Bu hayatta kalan tıbbi metinler olmasaydı, muhtemelen Hipokrat hakkında bilgi sahibi olmayacaktık. Antik Yunan tıbbı ansiklopedisinin yazarı Hipokrat'a atfedilir, ancak araştırmacılara göre 60'tan fazla tezden oluşan koleksiyonda az sayıda eser doğrudan Kos adasından bir doktorun kalemine aittir. .
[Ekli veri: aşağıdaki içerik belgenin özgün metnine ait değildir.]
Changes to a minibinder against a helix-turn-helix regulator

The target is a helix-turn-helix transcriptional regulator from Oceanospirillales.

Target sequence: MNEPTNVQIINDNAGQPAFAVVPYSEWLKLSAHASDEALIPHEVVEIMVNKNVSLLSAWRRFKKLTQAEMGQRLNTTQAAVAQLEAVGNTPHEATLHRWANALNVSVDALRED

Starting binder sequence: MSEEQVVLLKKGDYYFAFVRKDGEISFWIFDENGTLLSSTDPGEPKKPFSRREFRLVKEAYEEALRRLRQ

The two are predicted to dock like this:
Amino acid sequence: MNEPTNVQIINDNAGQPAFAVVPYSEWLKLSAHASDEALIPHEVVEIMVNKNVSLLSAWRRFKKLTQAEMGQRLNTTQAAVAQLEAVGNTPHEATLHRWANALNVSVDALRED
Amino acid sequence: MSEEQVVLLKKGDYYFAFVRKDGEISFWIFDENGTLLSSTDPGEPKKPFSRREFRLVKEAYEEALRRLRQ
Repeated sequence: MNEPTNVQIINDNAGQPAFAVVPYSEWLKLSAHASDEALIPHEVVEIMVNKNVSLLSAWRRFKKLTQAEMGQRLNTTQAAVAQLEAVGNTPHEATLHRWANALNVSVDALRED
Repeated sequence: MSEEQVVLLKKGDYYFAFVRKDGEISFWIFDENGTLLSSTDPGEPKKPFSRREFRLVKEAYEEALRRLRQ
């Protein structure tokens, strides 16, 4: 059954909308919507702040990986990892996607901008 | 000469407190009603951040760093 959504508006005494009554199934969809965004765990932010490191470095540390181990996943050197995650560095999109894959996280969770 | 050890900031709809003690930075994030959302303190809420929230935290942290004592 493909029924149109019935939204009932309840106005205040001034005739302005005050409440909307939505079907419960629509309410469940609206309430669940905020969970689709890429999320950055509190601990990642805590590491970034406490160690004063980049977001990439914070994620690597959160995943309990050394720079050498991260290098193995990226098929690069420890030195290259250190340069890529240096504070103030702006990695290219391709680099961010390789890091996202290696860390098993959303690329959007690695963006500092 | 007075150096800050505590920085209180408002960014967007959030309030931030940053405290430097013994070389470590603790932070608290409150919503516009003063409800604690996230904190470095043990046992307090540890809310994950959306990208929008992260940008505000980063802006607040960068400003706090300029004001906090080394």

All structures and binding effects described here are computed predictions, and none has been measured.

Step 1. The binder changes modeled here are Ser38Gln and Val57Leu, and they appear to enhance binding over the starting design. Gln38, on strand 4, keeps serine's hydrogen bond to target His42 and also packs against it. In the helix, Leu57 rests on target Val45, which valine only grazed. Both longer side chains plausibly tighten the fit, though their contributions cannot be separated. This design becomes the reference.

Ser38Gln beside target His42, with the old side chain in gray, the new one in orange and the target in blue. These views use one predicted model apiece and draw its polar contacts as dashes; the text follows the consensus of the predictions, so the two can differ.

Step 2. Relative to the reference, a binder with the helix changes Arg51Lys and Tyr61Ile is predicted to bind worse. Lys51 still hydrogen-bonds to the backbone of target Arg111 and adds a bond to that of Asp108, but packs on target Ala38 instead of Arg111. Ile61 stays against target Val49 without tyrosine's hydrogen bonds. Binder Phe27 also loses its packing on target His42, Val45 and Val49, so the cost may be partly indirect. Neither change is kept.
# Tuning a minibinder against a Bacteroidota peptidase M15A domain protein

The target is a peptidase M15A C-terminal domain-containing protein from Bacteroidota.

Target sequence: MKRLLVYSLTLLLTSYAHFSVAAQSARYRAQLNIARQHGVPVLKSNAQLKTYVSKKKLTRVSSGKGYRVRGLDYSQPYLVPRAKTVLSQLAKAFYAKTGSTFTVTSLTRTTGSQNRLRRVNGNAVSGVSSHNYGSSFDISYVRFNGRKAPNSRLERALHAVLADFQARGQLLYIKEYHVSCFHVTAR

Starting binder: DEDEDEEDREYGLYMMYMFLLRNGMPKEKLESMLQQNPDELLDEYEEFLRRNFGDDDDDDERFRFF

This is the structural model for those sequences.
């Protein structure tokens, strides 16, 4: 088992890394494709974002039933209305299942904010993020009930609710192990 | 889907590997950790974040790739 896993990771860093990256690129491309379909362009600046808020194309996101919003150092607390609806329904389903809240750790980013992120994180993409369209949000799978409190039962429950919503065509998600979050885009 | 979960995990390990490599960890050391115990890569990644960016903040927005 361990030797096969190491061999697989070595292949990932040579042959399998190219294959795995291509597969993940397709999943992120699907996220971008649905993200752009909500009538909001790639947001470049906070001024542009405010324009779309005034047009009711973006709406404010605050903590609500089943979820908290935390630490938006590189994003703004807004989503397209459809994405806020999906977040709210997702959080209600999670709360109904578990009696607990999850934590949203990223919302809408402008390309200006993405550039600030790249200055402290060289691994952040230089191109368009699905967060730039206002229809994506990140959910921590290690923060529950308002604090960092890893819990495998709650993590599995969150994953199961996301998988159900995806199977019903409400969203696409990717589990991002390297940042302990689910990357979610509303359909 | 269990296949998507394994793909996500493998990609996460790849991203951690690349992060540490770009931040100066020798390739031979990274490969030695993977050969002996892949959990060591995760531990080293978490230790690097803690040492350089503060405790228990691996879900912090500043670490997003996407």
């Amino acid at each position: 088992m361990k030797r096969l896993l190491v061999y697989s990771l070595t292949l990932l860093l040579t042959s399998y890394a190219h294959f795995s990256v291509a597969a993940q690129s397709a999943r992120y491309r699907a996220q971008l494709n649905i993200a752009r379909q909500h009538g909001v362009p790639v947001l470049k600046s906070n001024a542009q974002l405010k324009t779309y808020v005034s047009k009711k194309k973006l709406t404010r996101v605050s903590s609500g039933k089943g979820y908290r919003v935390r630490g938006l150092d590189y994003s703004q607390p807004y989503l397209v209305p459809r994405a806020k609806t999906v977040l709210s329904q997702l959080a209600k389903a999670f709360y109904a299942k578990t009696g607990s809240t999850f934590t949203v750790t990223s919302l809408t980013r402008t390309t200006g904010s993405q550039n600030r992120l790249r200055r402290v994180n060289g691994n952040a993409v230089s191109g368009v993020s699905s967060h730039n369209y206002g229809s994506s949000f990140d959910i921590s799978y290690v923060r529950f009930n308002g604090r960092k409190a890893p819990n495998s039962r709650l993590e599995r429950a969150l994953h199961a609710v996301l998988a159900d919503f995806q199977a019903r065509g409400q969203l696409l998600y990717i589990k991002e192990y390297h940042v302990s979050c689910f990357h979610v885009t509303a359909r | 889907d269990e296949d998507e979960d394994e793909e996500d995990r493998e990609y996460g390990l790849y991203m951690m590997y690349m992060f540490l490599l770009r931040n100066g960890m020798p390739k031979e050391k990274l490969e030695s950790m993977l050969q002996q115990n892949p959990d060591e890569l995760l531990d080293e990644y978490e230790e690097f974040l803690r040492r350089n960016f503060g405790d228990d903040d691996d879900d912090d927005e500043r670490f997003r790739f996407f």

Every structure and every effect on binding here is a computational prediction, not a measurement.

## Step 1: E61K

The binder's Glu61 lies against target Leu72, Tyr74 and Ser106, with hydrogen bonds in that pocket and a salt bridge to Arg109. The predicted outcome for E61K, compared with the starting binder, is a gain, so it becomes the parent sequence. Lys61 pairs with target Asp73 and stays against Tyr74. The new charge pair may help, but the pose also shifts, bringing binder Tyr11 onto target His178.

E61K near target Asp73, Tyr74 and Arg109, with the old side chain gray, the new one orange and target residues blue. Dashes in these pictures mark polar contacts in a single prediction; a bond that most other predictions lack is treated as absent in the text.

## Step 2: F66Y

Öyle ya da böyle, ancak “Hipokrat Koleksiyonu” bir nedenle “tıbbın babası” adını taşıyor. Mezun olduktan sonra doktorlar tarafından verilen ünlü yeminin kanıtladığı gibi, tıbbı bir sanat olarak gören olağanüstü yetenekli bir doktordu. Bir yandan yüksek tıbbi ahlakın garantisi olarak hastayı korurken, diğer yandan doktora topluma tam bir güven sağladı. Hipokrat Koleksiyonu bu yeminle açılır. Yemin, Yunan şehir devletlerinde kamusal yaşamın gerekli bir unsuruydu. Yunanlılar her uygun durumda ve yemin olmadan yemin ettiler (Sokrates'i hatırlamak yeterlidir - büyük bilge neredeyse hiçbir zaman yemin etmeden tek bir söz söylemedi). Antik Yunanistan'da çok sayıda çeşitli yemin vardı ve bunların özü, esas olarak, uymadıkları için ilahi ceza korkusuydu.
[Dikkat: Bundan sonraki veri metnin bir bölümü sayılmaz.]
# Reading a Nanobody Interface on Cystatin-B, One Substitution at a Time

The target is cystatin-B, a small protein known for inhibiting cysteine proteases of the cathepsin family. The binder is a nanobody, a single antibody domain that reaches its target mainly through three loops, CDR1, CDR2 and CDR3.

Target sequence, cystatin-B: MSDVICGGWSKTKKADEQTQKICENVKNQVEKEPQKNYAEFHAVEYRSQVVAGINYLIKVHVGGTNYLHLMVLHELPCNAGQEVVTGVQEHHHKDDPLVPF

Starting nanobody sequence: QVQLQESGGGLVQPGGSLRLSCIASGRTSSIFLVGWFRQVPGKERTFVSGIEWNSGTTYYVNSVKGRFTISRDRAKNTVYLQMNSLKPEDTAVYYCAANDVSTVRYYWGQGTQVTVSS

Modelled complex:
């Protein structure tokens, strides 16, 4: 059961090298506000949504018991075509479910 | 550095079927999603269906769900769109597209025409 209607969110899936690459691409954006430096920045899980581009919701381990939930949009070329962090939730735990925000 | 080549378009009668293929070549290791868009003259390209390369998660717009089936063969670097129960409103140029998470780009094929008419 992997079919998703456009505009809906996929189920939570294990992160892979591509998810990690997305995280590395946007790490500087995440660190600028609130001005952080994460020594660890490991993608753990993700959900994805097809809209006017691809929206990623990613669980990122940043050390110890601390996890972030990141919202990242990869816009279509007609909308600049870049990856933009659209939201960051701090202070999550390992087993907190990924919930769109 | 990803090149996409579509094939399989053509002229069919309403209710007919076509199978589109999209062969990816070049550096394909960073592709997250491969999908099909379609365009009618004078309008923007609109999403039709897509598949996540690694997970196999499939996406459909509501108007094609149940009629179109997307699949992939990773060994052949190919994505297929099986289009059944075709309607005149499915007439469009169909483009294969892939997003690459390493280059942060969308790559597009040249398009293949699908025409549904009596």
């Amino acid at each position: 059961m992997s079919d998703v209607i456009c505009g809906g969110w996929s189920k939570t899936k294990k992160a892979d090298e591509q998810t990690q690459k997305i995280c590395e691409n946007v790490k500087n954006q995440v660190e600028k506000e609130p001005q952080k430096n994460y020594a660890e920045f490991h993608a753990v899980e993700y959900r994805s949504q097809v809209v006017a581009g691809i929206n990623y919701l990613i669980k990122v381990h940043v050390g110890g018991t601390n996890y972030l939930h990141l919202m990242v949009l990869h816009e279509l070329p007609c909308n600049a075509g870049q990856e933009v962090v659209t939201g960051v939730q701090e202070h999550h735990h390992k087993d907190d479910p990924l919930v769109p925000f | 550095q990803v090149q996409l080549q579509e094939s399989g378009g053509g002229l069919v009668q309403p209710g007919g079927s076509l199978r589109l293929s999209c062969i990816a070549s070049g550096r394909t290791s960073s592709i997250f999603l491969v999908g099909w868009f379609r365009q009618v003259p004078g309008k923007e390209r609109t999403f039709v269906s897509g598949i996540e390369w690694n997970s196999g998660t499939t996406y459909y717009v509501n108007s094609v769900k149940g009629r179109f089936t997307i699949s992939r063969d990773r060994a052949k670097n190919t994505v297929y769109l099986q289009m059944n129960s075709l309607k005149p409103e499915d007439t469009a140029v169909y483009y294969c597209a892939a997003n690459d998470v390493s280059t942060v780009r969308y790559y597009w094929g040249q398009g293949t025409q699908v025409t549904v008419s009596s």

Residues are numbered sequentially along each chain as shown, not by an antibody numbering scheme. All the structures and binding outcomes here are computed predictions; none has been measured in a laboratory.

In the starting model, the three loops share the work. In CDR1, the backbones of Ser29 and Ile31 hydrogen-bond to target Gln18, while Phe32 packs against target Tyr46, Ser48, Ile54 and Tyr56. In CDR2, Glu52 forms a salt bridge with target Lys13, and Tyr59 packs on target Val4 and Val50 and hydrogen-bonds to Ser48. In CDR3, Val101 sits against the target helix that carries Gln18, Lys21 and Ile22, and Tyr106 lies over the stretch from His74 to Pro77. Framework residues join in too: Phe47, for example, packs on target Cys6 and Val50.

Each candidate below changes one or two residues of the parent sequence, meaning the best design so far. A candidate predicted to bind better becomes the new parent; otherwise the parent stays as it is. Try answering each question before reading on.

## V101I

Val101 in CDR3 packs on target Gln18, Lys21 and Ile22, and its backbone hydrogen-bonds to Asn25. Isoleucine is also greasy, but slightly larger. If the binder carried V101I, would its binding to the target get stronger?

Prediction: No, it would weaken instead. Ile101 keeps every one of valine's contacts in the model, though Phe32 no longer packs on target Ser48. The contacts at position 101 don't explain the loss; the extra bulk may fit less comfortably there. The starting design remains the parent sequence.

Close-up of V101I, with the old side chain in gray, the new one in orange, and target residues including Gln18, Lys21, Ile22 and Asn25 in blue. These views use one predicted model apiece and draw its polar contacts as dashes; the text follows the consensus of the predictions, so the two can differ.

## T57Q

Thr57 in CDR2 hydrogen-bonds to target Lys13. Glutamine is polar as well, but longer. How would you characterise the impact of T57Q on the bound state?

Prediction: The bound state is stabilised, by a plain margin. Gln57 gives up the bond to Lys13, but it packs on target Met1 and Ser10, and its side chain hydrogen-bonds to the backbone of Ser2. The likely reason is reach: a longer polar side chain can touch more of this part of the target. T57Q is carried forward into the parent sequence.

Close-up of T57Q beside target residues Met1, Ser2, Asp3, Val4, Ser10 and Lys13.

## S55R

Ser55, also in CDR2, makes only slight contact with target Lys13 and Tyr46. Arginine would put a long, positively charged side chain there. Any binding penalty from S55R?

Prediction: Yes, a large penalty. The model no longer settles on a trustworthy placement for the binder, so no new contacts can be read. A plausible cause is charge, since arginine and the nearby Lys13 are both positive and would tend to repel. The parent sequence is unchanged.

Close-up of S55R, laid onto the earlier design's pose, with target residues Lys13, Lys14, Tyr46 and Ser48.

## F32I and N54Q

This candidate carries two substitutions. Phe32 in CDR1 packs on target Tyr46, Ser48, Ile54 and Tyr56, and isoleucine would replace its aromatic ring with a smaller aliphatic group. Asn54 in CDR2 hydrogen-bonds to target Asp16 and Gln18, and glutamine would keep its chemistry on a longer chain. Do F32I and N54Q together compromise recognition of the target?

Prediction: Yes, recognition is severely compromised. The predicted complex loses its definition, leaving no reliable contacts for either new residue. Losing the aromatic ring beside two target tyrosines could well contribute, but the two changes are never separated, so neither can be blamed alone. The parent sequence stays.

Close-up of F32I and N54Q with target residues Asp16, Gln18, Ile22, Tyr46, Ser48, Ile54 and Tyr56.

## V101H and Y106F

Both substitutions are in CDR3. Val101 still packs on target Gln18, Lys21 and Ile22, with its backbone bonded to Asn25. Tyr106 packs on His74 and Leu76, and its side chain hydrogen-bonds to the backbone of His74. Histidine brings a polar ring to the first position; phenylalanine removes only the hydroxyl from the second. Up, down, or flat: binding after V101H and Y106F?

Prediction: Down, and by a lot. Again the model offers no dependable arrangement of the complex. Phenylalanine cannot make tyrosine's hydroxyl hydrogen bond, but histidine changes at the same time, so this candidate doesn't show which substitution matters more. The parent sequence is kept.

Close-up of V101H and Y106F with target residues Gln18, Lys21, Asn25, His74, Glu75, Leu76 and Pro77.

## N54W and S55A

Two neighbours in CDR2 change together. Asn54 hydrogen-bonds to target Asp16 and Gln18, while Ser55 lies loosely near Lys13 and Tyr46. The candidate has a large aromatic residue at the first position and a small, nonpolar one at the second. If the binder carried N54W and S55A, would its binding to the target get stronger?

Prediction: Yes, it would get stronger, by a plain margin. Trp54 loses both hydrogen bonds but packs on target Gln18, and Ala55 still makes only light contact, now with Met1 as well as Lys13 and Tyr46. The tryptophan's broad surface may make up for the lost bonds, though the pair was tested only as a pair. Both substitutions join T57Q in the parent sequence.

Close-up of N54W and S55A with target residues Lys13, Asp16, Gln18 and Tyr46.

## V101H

Yunan doktorlarının iki bin yıldan fazla metinlerden bazı tavsiyeleri bugün kullanılabilir. Klasik çağda, herhangi bir zanaatla uğraşmak özgür bir insana yakışmazdı. Doktorlar da dahil olmak üzere, para kazanmak için çalışan herhangi bir profesyonel, pratik olarak üstlerinin hor görülmesine neden oldu. Dolayısıyla Aristoteles'e göre, ödenmeyen bu faaliyetler “özgür” ve “soylu” sanatlar olarak kabul edildi.

Hipokrat, yaşamının sonunu atalarının anavatanı olan Teselya'da geçirdi ve burada filozof Demokritus ile aynı yıl Larisa kenti yakınlarında öldü - c. MÖ 371 e. Ölümünden sonra ünü o kadar arttı ki, kendisinden önceki ve sonraki birçok doktoru gölgede bıraktı. Bu güne kadar, Hipokrat "tıbbın babası" olarak kabul edilir.